In traditional software, these mistakes can often be caught through testing, validation or error handling. But once you start moving into machine learning environments, especially where data, tokens, language and classification patterns matter, small changes can have disproportionate effects. The system may not fail in a neat, obvious way. It may simply produce an abnormal output.
That is where this becomes important from a governance perspective.
A static governance system probably would not pick this up. It might have reviewed the model before deployment. It might have checked the documentation. It might have looked at whether the system passed its initial test cases. But it would not necessarily detect that a small human input variation had started creating strange behaviour inside the operational workflow.
And that is the problem.
Static governance assumes the system is mostly stable after approval. But AI systems do not live in stable environments. They sit inside messy workplaces, changing workflows, shifting data, human shortcuts, interface behaviours and all the strange little things people do when they are just trying to get their job done.
That is why abnormal outputs matter.
They are often the early signals that something is starting to drift. Not always catastrophically. Not always dramatically. Sometimes it is just a slightly odd classification, an unexpected confidence score, an inconsistent result or a pattern that does not quite fit with what the system should be doing.
This is where escalation patterns become critical.
If the same type of abnormal output appears once, it may be noise. If it appears repeatedly, across certain workflows or after certain types of inputs, then it may be telling us something. It may be showing us that the system is reacting to a change in the environment that no one has formally recognised yet.
That is why I think adaptive learning governance systems are going to become essential.
A governance system should not just ask whether the AI passed an initial approval process. It should be watching how the system behaves over time. It should notice when outputs become unusual, when errors cluster, when confidence levels shift, when humans keep overriding the system, or when a particular workflow starts producing unexpected results.
That is the difference between static governance and adaptive governance.
Static governance asks, “Did we approve this system?”
Adaptive governance asks, “Is this system still behaving the way we expected?”
And that second question is where the future is heading.
Because as AI becomes more embedded in legal work, financial systems, healthcare, operational decision-making and workplace automation, we cannot rely on a governance model that only looks backwards.
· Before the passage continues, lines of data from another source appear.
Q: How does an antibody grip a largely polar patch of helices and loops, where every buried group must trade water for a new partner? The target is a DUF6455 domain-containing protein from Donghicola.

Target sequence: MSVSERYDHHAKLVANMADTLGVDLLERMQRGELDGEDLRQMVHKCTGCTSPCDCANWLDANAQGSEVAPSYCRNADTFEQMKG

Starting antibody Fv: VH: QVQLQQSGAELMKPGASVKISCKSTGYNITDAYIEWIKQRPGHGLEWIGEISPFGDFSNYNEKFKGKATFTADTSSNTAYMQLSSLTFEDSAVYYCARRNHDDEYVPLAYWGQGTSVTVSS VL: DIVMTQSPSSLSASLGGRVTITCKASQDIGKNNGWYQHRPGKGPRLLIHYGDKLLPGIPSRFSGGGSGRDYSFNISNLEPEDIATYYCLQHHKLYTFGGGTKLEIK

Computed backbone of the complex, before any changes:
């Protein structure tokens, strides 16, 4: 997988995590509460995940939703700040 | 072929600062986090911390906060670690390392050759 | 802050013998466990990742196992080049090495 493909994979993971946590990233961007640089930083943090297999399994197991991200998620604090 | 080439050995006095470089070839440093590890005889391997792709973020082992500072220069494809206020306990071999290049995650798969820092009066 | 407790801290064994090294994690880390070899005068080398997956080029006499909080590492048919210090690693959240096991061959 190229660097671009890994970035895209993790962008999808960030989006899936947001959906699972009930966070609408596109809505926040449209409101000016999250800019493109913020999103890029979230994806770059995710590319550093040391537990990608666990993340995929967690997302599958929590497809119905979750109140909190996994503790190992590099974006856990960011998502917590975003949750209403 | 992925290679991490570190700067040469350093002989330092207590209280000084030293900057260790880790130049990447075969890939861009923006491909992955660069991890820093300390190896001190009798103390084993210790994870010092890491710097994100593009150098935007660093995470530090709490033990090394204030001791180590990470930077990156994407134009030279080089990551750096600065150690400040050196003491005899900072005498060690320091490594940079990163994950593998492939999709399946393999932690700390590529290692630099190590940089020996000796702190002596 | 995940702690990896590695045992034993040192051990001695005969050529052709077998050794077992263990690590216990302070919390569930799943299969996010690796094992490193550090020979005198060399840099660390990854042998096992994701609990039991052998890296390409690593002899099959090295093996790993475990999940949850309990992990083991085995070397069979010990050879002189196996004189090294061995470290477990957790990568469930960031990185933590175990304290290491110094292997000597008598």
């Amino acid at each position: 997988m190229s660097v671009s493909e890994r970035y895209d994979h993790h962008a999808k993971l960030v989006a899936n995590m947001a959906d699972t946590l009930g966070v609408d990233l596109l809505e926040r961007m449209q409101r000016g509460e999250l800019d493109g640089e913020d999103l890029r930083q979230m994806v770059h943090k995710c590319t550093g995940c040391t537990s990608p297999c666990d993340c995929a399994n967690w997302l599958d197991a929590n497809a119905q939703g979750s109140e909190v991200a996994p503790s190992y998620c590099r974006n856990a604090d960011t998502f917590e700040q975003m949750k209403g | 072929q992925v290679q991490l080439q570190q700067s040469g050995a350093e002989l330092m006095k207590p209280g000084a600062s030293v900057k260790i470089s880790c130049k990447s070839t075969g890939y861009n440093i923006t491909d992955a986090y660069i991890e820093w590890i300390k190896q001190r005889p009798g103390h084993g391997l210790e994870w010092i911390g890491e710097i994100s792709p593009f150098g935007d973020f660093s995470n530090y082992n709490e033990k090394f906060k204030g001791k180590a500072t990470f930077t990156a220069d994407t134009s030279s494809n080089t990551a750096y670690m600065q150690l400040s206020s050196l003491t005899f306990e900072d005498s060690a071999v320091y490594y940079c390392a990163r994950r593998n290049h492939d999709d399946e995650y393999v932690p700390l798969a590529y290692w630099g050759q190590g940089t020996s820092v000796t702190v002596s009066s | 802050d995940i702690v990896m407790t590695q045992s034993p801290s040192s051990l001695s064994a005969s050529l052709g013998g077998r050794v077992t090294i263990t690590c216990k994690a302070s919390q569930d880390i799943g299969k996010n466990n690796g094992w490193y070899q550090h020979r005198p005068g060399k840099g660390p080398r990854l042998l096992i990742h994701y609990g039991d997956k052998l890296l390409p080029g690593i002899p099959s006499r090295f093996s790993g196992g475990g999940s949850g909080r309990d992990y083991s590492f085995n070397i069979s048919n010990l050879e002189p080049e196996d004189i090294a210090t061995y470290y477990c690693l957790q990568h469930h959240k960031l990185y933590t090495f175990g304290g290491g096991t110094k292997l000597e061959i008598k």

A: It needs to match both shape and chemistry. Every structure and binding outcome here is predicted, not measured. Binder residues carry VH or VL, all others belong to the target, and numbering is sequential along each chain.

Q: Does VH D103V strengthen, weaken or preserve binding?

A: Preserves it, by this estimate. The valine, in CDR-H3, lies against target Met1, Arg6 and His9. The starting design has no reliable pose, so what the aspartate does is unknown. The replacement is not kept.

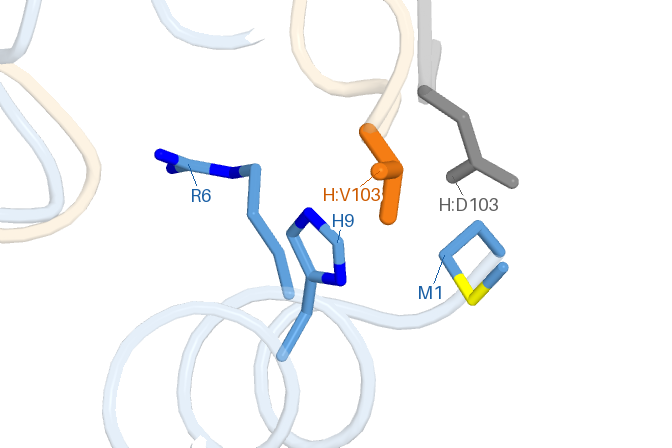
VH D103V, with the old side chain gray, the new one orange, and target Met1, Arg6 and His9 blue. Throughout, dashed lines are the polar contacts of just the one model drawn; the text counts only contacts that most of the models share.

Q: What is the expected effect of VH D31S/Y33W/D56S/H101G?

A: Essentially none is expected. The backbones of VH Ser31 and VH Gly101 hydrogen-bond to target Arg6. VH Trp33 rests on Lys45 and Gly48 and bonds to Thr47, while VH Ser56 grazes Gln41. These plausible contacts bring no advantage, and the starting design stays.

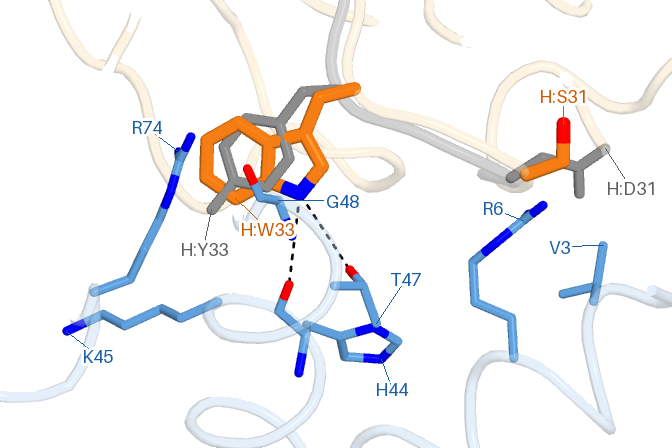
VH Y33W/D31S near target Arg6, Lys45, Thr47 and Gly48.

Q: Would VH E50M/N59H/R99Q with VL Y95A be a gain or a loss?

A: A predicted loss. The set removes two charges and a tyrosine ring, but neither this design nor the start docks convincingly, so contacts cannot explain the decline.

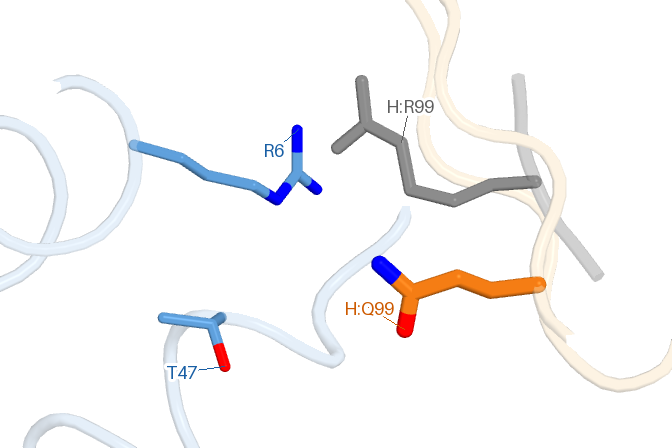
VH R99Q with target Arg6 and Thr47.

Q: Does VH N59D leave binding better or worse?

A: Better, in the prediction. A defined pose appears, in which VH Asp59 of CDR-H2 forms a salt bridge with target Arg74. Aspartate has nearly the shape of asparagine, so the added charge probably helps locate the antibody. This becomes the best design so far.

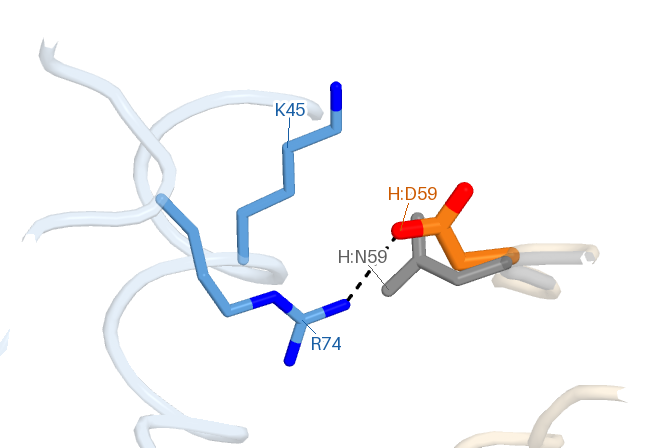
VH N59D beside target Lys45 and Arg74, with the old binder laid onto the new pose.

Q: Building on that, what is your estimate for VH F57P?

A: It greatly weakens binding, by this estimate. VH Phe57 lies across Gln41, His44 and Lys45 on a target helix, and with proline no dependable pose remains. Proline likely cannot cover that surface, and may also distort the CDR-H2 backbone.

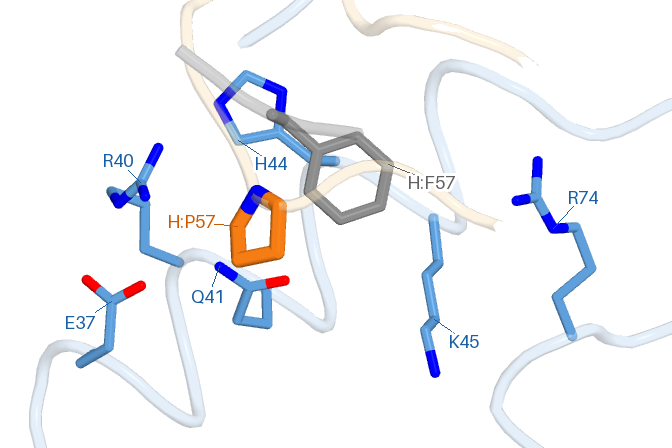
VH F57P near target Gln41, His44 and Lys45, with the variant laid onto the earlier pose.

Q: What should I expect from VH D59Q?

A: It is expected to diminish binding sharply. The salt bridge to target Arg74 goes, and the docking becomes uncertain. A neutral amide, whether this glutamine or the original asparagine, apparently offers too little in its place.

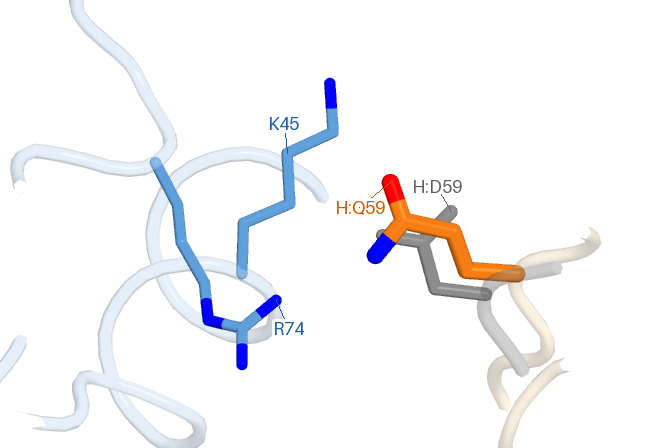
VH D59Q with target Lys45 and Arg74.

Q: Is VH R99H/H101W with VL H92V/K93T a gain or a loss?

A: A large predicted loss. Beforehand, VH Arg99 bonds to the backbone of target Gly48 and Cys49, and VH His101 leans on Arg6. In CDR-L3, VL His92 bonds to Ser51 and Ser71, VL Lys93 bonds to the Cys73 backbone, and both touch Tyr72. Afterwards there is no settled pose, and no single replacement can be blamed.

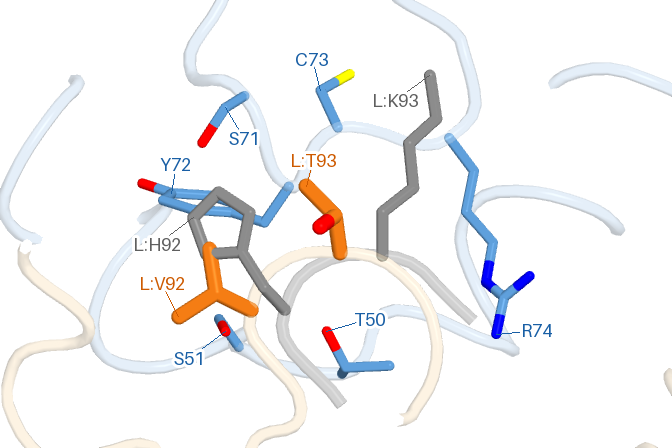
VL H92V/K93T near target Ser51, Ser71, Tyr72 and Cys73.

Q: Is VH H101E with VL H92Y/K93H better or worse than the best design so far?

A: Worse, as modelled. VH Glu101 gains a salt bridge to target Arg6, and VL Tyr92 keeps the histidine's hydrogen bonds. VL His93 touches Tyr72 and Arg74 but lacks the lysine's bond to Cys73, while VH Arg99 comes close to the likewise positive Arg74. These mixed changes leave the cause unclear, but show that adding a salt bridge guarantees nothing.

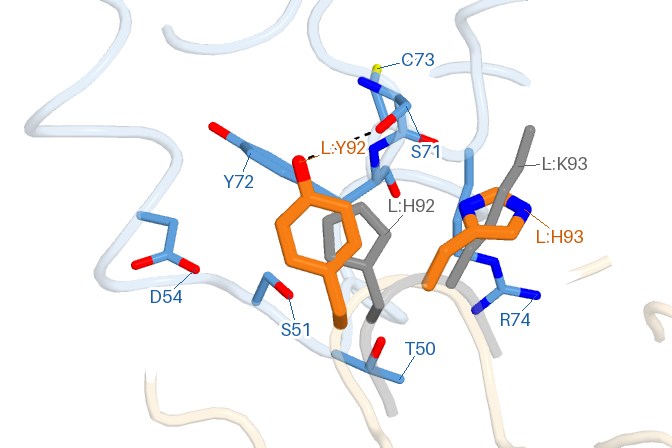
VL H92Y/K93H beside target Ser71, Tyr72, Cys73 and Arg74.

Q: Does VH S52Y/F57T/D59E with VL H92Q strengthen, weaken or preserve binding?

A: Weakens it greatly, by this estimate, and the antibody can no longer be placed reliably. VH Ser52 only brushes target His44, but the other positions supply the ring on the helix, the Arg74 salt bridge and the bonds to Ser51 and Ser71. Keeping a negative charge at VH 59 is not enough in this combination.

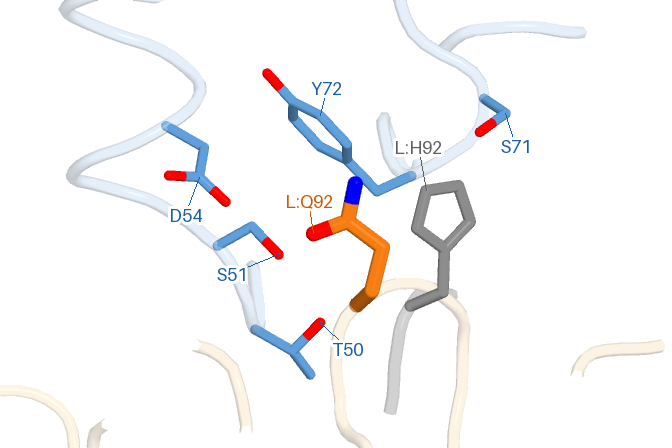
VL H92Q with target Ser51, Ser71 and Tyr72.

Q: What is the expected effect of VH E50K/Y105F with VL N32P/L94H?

We need governance that can see what is happening now and learn from what the system is doing in real time.
The lesson from my Naive Bayes trial was simple but pretty powerful.
A single quotation mark should not become a major issue.
But in complex systems, small mistakes can become signals. And if we are not monitoring those signals, we may miss the early warning signs that something is starting to go wrong.
That is why adaptive governance matters. Not because it makes AI perfect. It never will.
But because it gives us a better chance of seeing the strange behaviour before it becomes a serious problem.And in this new AI environment, that might be the difference between a system we can trust… and one we only thought we could.